I’ve been sloshing around in creeks and streams since childhood, first probing for pumpkinseed, bluegill and catfish with a cane pole and can of freshly dug worms, and then later, with a graphite rod and boxes of fancy, hand-tied flies in pursuit of bass and trout.
A few fish are usually (but not always) caught. I eventually managed, somehow, to translate this child’s play into the guise of work. But work or play, worms or flies, bass or bluegill, catfish or trout, fish or no fish, few activities beat back the doldrums of August like wading and fishing a creek, stream or small river.
I’d never been on the Gasper River when my friend, Lee McClellan, called and suggested we go. It turned out that Lee hadn’t fished the Gasper, either, but he’d heard that the stream, which flows through Warren and Logan counties, held decent numbers of smallmouth bass, and that was all he needed to know. McClellan works for the Kentucky Department of Fish and Wildlife Resources and is a stream-fishing fanatic, particularly when the stream is of the quality to harbor smallmouth, which demand good quality, cool water.
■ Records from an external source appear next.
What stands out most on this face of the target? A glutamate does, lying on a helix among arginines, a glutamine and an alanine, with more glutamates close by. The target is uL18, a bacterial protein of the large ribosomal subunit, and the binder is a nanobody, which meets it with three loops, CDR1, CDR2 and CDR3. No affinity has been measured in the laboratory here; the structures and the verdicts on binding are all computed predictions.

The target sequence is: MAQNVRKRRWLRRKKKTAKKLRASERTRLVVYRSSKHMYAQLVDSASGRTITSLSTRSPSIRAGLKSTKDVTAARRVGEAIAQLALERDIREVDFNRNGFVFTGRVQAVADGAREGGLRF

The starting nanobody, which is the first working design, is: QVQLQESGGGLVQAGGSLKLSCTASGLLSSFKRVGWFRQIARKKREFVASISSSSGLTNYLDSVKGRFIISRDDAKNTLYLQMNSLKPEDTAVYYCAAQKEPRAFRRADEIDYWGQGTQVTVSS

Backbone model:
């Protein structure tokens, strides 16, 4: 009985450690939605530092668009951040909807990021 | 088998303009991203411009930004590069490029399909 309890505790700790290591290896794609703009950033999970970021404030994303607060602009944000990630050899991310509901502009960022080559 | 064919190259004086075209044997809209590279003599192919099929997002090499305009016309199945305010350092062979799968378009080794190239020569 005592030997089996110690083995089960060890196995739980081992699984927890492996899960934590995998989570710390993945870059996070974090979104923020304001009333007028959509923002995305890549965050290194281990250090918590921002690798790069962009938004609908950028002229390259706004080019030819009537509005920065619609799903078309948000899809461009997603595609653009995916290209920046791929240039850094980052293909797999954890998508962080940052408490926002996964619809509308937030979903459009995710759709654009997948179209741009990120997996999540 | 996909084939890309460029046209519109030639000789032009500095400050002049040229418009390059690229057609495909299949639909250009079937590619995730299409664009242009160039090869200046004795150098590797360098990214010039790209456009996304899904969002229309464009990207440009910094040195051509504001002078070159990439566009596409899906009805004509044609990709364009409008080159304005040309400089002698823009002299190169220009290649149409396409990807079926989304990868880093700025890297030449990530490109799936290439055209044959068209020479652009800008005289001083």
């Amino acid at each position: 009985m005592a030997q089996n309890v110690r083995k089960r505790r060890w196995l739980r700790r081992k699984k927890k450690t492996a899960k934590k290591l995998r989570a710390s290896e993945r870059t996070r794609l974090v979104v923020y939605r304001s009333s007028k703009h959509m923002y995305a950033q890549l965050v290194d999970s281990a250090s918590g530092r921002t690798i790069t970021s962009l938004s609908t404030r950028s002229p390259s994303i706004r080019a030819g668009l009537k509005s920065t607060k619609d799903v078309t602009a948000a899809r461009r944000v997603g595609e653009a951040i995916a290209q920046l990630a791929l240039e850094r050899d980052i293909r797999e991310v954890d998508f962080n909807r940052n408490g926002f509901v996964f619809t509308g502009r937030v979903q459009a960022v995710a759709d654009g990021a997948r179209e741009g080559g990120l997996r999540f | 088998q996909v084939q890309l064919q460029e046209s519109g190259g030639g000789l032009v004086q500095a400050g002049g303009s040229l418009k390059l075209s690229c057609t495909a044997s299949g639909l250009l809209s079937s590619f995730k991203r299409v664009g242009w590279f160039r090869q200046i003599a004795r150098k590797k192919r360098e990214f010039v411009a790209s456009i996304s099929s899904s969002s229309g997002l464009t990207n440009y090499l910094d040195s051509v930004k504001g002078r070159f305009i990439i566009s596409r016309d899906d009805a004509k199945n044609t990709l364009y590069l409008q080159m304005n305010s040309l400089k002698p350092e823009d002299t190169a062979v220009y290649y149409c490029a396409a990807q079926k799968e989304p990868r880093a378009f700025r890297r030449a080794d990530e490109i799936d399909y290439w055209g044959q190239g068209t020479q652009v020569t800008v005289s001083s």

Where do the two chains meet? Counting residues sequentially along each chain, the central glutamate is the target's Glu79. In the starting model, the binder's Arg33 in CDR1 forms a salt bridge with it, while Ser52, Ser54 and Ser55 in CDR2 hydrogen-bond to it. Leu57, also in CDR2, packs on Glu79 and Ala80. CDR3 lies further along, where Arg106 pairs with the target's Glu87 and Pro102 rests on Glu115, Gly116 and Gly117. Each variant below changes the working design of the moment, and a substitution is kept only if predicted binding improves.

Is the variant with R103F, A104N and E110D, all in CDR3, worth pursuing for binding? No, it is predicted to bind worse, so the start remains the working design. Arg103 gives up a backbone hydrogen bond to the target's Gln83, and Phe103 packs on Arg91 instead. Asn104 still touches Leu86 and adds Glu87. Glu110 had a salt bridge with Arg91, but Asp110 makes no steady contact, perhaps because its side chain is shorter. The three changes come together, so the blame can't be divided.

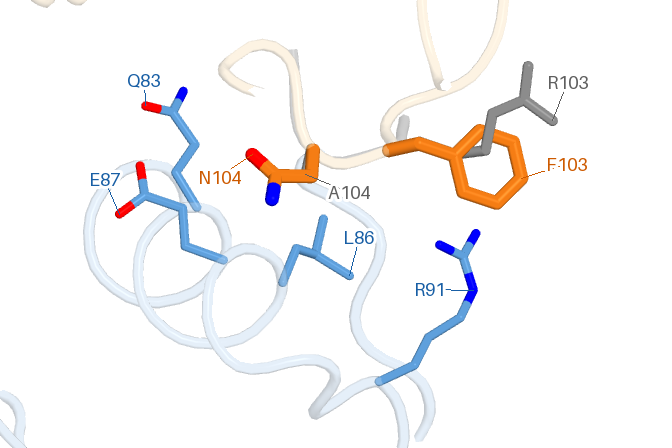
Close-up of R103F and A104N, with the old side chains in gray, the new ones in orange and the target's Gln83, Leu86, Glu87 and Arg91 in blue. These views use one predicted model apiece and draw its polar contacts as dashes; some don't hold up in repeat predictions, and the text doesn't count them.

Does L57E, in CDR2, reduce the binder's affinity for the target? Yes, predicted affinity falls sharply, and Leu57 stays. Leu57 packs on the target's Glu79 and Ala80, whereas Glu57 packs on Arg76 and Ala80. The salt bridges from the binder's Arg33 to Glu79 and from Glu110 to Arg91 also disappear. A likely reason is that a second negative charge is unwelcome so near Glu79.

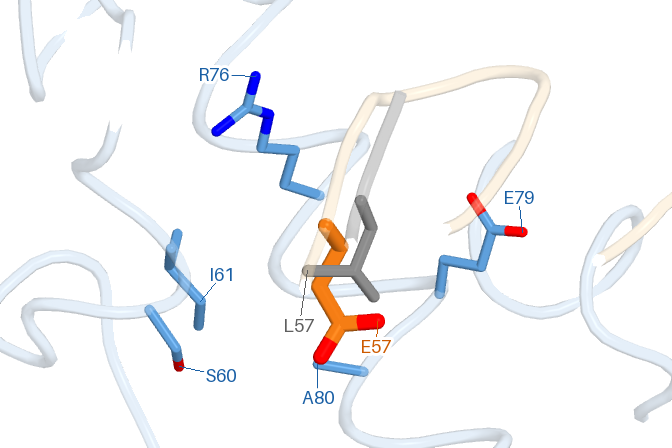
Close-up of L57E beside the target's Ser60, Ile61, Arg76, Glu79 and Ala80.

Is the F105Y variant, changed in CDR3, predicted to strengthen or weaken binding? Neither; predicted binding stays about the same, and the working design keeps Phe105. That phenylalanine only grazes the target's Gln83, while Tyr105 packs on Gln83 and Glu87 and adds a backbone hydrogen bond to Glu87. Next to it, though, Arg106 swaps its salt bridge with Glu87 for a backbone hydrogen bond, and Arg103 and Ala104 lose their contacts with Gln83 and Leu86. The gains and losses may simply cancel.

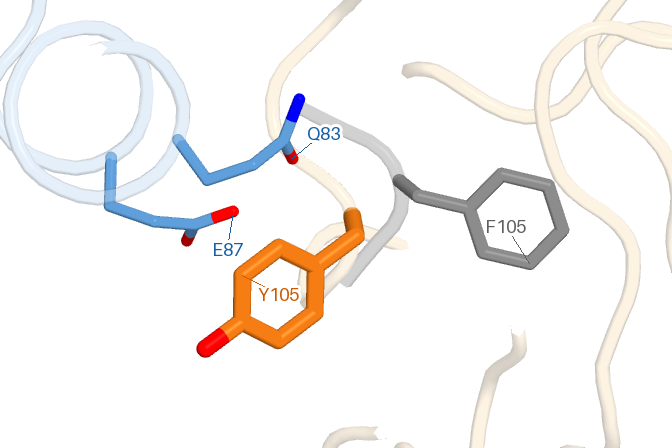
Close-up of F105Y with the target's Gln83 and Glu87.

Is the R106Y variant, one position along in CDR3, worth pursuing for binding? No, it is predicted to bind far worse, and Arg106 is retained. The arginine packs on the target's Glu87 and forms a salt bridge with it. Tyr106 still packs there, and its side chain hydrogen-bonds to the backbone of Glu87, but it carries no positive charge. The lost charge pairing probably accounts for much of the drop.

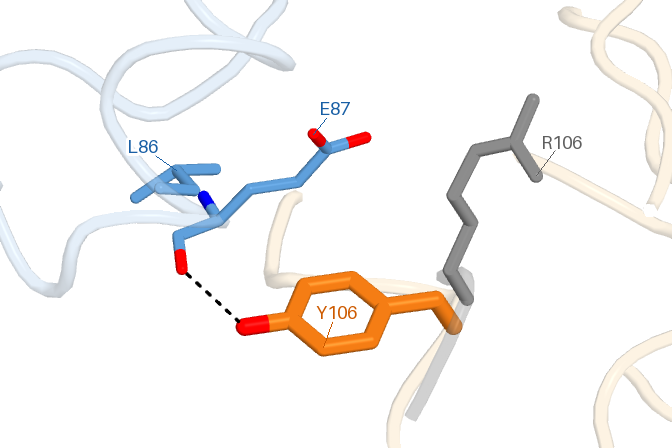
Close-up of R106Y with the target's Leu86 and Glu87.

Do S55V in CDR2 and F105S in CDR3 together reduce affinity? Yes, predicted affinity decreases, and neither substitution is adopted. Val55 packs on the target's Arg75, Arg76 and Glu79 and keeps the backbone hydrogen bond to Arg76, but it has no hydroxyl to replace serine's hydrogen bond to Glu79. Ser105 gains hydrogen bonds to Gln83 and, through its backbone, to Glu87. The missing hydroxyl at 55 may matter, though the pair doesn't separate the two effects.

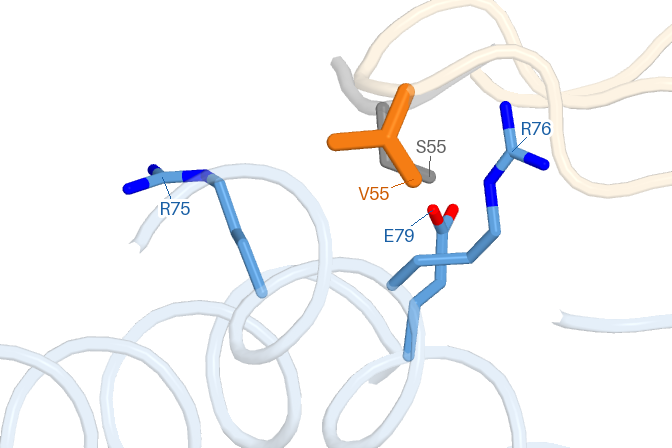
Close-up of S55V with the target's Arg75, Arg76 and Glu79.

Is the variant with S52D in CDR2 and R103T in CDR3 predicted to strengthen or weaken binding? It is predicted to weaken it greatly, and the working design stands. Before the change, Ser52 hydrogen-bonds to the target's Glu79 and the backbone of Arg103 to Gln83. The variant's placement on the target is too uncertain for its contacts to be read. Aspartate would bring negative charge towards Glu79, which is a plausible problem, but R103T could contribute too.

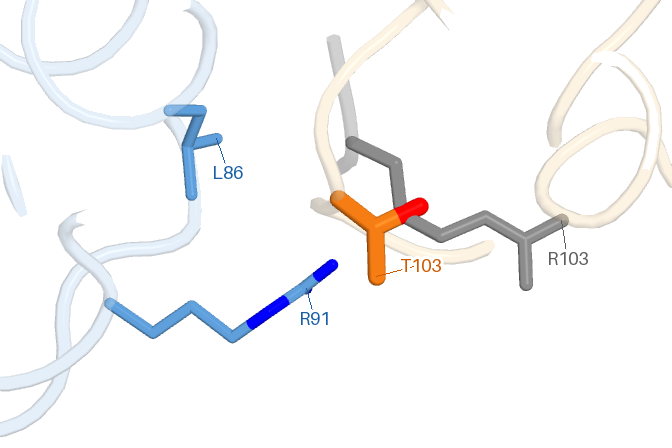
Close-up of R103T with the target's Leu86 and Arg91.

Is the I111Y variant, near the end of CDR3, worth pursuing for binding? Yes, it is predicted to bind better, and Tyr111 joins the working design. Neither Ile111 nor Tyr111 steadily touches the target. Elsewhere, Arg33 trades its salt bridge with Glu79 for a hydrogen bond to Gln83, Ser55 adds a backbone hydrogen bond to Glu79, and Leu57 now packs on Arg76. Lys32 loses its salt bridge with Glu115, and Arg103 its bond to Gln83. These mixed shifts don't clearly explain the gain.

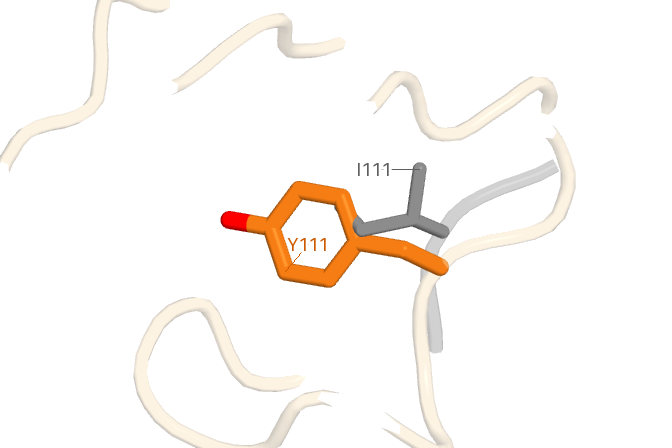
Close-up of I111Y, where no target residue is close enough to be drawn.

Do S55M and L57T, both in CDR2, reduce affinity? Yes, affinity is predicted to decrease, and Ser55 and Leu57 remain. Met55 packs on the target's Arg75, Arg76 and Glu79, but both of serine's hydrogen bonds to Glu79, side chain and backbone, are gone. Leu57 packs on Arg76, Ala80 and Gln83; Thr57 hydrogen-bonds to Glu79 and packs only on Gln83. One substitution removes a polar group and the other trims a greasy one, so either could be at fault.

The conversation went something like this:
“Ever fish the Gasper?”
“No.”
“Let’s try it.”
“In this heat?”
“You don’t think the fish will bite?”
“I don’t know. Probably not. Maybe. They might. Yeah, probably they will, some. Let’s try it.”
August lands with the anvil of summer. Cloudless days unveil scorching heat. The nighttime hums with the mechanical labor of air conditioners straining to refrigerate the indoors. Humidity adds a wet, wool blanket effect to this sweltering slog.
Yet, through this summertime sauna flow miles of relief—cool, fish-holding water with names that reflect the Kentucky countryside through which they run. Beaver. Buck. Clear. Clover. Crocus. Eagle. Grassy. Hungry. Indian. Laurel. Locust. Marrowbone. Marsh. Otter. Pinchgut. Redbird. Salt. Spring. These are a handful of Kentucky’s designated smallmouth bass streams. There are dozens more, including the Gasper.
The Department of Fish and Wildlife Resources has, in fact, designated more than 100 streams, creeks and rivers as smallmouth bass waters, not including the lakes and reservoirs that also harbor these muscular, bronze-tinted fish. Lake fishing is fine, but for August smallmouth fishing, you want your feet in moving water.
Not all of these designated smallmouth rivers are wadeable, of course. For some you’ll need a canoe or kayak. For most you’ll need the landowner’s permission to reach the water’s edge. But they all share two common traits: relief from the temperature-fired season and ill-tempered smallmouth bass that seem to take encounters with fishermen personally.
In his story “Smallies,” author John Gierach writes that smallmouth bass “have the air about them of being all business.” Well, yes. But stream smallmouth also have the air about them of being thugs and bullies. This is a compliment. A creek-bred smallmouth bass won’t likely stretch a tape beyond 15 inches, but what they lack in size they make up in sass and attitude.
Like most of the state’s streams, the Gasper flows primarily through private property. We gained access by stopping at a local one-stop market for a soft drink and sandwich and asking about the fishing. The proprietor happened to own a strip of river property.
“What is it you guys want to do?”
We said we would like to wade the creek for a couple of hours and do some fishing. This might have sounded like a silly request from two adults on a weekday afternoon. But there it was.
He seemed agreeable and provided directions.
“Close the gate and let me know if you catch any fish” were his only stipulations.
I don’t recall how many fish we caught that day, but we caught enough. The river was low and clear, accented by sun-bleached rocks and enough exposed riverbed that traveling by canoe would have quickly dissolved into a boat-dragging chore. The heat would have been insufferable but for the sight, sound and feel of surprisingly cool, fast-flowing, ankle-deep water.
I was standing in a spot of shade at the end of a tailout, drifting a No. 8 Clouser Crawdad through the pool that swirled to the left, past a root wad. The spot had given up one smallmouth bass when I hooked another but lost it just as Lee appeared from around the downstream bend, where he was fully engaged in a lively fish fight. I watched him bring the fish to hand, unhook and release it.
We met on a tabletop-size rock. A small black snake slid into the water and vanished downstream.
Lee mopped his brow.“Hot, isn’t it?”
“I hadn’t noticed.” I really had not.